– A veces sí.
– ¿Alguna vez le dijo que tenía problemas con el FBI?
– Que yo recuerde, no. Bueno, sí… Se encabronó con ellos cuando nos suspendieron la busca de los submarinos alemanes en el 42. Fue una orden que vino de arriba. Pero después, no.
– ¿Y qué más pasó aquel día?
– Salimos mar afuera, apagamos los motores en la corriente, donde a él le gustaba pescar, y Papa se sentó en la popa y se puso a mirar el mar. Ahí fue cuando me dijo que estaba jodido y que tenía miedo. Y yo me asusté un poco, porque Papa no era hombre de miedos. De verdad que no. Como a la hora me pidió volver a Cojímar y me di cuenta de que tenía los ojos colorados. Ahí sí yo me asusté mucho. Nunca me imaginé que un hombre como él pudiera llorar.
»-No te preocupes, es que me emocioné. Estaba recordando lo bien que lo hemos pasado aquí, pescando y bebiendo. Hace treinta años Joe Rusell me descubrió este lugar.
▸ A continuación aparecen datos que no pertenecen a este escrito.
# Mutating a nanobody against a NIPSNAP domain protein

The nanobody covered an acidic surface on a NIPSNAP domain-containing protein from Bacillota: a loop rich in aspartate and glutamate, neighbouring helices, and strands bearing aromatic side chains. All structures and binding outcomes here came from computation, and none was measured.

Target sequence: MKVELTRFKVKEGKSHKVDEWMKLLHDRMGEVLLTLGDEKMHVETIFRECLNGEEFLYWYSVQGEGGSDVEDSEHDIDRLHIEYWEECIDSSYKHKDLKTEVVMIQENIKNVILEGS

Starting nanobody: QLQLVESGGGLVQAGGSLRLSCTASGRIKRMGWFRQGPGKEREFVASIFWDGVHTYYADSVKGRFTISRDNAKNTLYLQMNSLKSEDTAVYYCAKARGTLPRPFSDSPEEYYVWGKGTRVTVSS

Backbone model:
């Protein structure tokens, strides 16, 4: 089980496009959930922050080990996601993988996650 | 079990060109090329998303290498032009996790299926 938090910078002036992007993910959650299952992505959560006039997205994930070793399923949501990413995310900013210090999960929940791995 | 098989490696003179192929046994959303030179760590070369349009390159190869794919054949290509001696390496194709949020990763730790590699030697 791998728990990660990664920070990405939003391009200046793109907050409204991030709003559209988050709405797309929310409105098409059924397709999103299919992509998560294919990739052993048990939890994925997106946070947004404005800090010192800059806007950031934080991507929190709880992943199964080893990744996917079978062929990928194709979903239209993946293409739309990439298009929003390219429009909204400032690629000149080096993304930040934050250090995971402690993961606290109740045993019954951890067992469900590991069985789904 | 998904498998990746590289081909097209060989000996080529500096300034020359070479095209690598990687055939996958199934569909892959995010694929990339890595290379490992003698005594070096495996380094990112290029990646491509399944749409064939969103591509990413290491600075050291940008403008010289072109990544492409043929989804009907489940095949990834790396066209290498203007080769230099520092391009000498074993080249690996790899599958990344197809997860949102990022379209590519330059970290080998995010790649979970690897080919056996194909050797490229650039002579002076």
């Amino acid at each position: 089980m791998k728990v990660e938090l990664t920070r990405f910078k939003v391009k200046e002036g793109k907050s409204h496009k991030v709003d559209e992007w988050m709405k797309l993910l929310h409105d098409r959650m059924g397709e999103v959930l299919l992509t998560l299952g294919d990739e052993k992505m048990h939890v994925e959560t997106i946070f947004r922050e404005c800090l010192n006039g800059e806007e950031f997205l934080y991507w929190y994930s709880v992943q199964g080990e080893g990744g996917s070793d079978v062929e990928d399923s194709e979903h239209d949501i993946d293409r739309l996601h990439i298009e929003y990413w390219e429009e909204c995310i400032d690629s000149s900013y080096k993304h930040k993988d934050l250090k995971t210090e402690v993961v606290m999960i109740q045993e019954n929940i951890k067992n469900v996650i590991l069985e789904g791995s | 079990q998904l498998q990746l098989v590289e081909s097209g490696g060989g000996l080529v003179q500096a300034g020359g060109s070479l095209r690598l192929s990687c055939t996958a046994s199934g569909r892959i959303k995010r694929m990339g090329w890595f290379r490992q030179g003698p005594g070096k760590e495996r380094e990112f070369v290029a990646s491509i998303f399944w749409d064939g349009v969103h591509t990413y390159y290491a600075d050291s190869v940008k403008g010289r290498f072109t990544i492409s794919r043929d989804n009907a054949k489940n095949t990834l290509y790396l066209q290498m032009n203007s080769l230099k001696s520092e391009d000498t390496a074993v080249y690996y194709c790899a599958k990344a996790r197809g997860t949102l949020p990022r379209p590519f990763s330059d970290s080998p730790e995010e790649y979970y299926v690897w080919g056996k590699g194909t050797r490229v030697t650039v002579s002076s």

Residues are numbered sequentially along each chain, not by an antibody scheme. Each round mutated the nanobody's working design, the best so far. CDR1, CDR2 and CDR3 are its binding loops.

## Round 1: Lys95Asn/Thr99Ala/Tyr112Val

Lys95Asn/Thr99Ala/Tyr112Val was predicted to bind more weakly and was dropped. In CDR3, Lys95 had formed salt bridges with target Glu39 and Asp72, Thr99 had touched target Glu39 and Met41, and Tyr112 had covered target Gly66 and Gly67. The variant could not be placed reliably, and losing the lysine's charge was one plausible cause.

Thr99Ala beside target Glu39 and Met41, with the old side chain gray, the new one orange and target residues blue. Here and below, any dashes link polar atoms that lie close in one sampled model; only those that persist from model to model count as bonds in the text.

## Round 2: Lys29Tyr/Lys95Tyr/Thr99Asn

«Cuando llegamos a Cojímar pasó lo que tú viste: fondeamos, él se bajó, y nos abrazamos -recordó Ruperto.
»-Cuídate mucho, Rupert.
»-Vuelve pronto, Papa. Ese mar está lleno de pescados…
– ¿A usted le extrañó que él se matara? -el Conde preguntó, mirando a los ojos del viejo pescador.
– No mucho. Ya él no era él, y creo que no le gustaba la persona que era.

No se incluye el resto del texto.